> _ASSIGNED TASK_
Only the stretch below from the line holding "A: Light G36" through the line holding "Q: Light G57->E" should be restated, word for word and with both ends included; pictures stay out.

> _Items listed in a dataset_
------------------------------

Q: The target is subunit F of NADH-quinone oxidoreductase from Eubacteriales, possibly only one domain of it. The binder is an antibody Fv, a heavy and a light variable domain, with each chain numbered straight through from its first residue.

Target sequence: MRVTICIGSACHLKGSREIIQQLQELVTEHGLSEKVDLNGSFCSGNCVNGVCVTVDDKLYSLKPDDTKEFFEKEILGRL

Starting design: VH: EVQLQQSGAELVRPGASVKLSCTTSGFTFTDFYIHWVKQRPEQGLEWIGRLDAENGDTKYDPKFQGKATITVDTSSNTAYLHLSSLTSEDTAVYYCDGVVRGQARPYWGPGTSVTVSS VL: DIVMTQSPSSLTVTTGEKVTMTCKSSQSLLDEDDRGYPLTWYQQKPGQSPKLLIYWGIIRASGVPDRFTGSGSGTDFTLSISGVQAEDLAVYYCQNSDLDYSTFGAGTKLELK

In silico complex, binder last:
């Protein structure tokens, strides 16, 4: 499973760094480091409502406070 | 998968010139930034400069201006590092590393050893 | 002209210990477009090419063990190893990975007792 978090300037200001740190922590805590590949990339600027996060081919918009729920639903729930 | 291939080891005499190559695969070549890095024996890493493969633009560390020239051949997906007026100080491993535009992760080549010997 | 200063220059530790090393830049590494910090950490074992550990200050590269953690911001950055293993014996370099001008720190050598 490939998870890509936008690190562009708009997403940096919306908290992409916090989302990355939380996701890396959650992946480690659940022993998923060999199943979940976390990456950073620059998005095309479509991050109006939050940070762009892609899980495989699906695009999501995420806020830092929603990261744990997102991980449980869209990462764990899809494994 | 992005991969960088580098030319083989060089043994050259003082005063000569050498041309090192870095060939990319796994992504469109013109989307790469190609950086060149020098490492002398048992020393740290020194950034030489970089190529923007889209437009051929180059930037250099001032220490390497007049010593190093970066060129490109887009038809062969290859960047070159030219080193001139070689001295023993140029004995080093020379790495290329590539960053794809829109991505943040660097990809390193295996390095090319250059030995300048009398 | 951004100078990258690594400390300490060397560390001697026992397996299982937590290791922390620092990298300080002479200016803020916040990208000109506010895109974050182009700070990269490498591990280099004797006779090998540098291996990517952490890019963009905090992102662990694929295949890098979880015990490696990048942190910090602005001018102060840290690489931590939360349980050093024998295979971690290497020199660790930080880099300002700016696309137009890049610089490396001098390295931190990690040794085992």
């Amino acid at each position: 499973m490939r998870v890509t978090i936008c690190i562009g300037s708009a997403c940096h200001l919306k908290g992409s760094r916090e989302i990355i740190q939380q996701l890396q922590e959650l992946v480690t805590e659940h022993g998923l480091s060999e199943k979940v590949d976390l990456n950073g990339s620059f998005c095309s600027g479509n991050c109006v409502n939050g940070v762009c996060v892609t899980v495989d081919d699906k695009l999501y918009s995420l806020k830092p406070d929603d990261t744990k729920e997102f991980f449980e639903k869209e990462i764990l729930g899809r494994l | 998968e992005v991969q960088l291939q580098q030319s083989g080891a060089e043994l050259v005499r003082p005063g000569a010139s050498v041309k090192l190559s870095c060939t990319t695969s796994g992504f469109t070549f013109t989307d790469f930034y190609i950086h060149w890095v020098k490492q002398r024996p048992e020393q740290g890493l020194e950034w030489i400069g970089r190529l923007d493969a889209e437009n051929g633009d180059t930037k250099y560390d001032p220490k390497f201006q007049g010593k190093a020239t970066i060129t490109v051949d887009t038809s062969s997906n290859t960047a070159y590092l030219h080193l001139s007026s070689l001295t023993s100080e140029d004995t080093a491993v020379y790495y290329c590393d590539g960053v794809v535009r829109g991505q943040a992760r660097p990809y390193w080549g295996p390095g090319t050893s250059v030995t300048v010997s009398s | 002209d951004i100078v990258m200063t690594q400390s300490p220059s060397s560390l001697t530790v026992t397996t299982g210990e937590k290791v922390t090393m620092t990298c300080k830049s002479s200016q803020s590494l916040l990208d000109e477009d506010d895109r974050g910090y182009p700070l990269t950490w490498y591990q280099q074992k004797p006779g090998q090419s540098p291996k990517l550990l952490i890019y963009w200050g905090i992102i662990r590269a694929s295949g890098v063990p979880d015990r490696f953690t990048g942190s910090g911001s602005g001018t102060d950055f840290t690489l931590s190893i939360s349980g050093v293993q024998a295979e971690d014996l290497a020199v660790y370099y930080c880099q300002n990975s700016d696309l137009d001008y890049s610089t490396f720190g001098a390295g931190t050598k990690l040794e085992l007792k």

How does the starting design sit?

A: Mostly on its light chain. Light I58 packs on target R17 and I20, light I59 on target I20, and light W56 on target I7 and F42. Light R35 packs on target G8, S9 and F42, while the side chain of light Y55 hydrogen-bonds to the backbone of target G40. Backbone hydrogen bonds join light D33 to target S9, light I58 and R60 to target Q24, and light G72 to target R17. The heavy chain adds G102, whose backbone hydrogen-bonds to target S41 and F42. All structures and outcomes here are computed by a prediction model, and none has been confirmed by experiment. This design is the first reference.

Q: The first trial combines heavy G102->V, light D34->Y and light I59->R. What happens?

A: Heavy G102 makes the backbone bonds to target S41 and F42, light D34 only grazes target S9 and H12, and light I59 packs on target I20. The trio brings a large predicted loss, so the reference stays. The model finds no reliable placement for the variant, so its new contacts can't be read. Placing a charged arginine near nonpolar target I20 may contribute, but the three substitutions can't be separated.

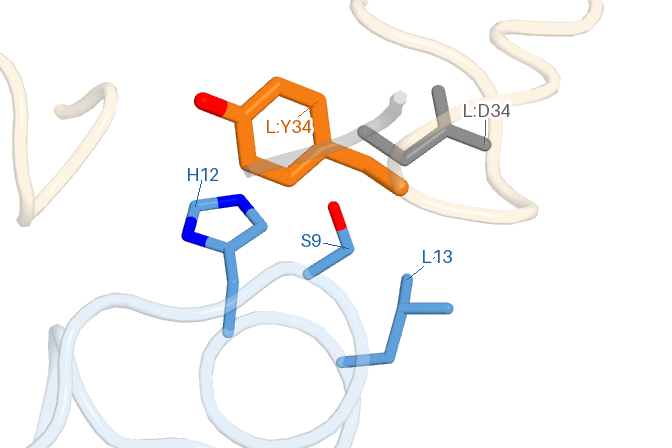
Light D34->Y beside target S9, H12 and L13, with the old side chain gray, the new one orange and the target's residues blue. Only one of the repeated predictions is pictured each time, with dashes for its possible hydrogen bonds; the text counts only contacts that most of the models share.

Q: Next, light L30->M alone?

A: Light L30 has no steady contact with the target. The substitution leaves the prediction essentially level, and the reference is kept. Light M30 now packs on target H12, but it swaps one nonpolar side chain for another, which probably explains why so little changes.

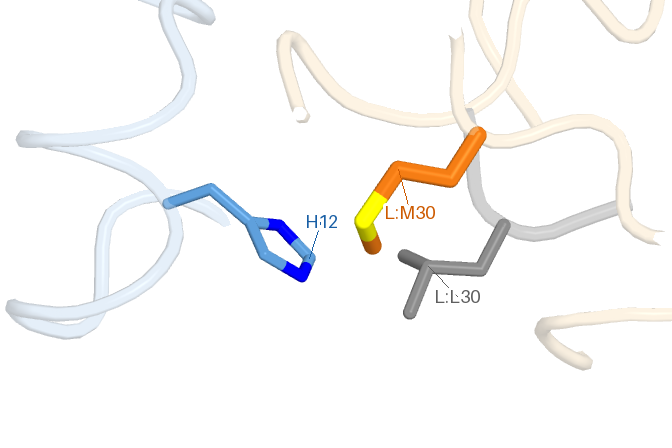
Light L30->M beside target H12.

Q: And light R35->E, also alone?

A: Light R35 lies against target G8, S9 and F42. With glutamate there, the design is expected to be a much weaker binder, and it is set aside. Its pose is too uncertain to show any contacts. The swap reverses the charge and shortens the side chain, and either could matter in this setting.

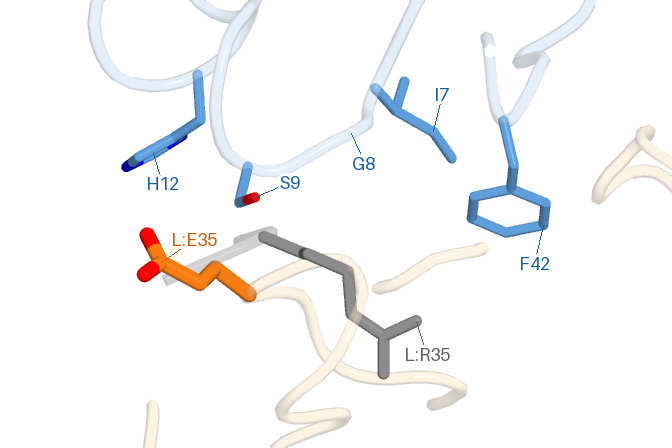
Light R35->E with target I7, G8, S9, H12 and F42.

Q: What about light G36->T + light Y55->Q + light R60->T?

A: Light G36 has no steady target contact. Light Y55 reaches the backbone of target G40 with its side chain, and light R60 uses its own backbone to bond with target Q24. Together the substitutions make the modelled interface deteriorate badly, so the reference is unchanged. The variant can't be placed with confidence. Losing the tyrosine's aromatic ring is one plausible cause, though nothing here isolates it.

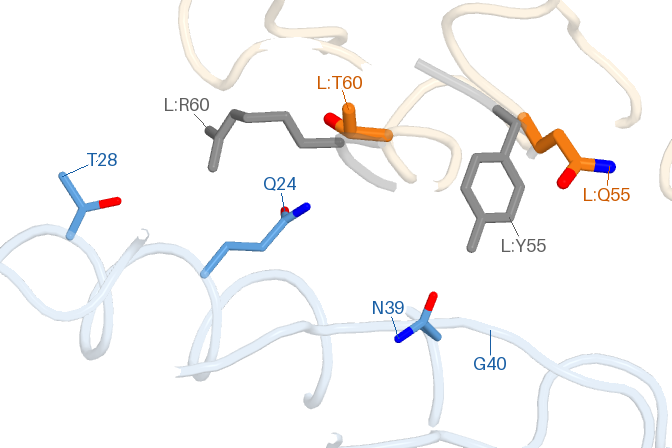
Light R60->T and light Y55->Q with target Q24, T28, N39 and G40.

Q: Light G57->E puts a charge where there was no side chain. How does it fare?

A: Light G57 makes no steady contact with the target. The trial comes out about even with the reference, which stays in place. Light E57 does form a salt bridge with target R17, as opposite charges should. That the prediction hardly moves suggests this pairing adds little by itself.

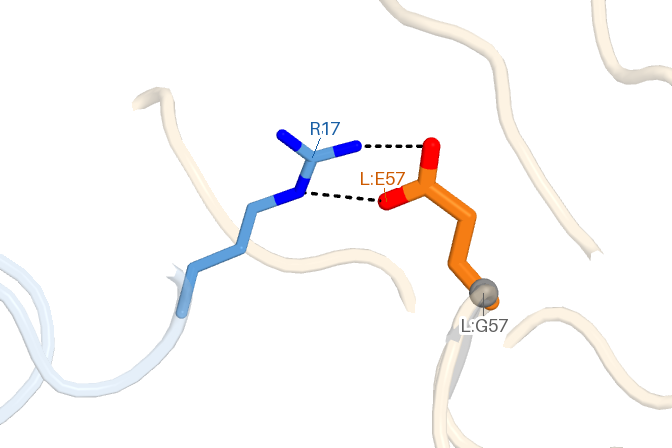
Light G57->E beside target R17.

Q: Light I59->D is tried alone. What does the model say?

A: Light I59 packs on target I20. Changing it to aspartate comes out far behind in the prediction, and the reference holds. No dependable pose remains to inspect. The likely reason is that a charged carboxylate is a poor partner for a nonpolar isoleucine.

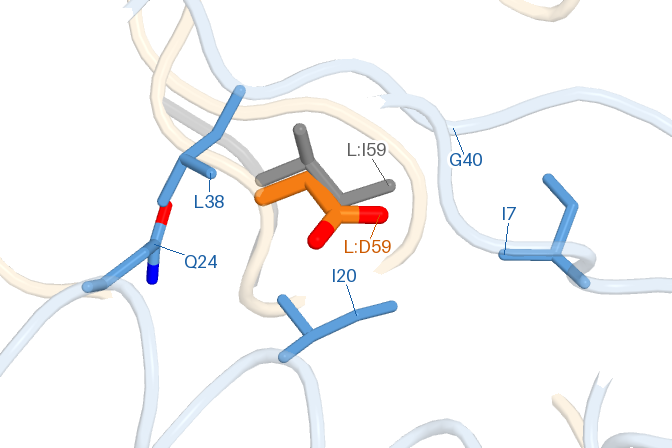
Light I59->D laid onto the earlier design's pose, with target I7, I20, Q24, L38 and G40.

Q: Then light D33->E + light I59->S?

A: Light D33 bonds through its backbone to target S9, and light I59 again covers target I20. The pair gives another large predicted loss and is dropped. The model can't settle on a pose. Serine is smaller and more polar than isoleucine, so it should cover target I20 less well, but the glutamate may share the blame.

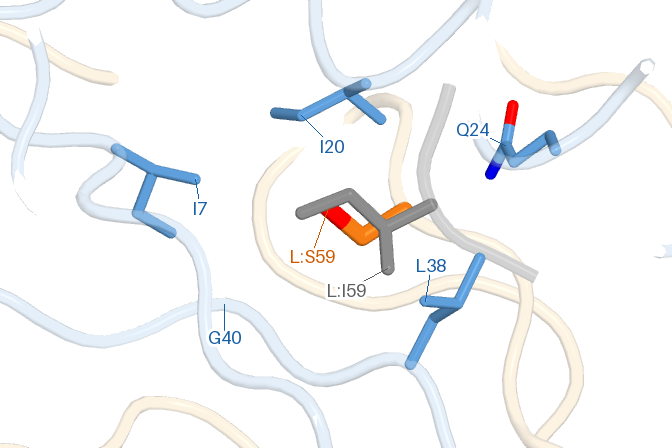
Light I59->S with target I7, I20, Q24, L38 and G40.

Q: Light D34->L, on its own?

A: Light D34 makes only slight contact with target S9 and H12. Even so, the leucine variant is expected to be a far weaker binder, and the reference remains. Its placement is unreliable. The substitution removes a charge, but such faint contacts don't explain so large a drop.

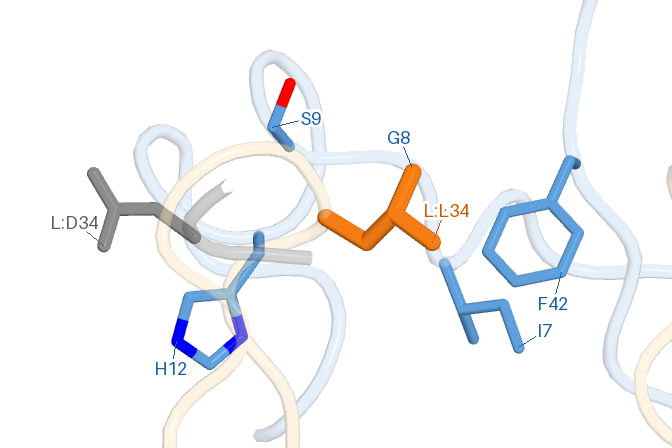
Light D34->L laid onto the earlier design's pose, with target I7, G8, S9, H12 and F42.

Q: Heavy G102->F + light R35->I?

------------------------------

> _OUTPUT OF THE TASK_
A: Light G36 has no steady target contact. Light Y55 reaches the backbone of target G40 with its side chain, and light R60 uses its own backbone to bond with target Q24. Together the substitutions make the modelled interface deteriorate badly, so the reference is unchanged. The variant can't be placed with confidence. Losing the tyrosine's aromatic ring is one plausible cause, though nothing here isolates it.

Light R60->T and light Y55->Q with target Q24, T28, N39 and G40.

Q: Light G57->E puts a charge where there was no side chain. How does it fare?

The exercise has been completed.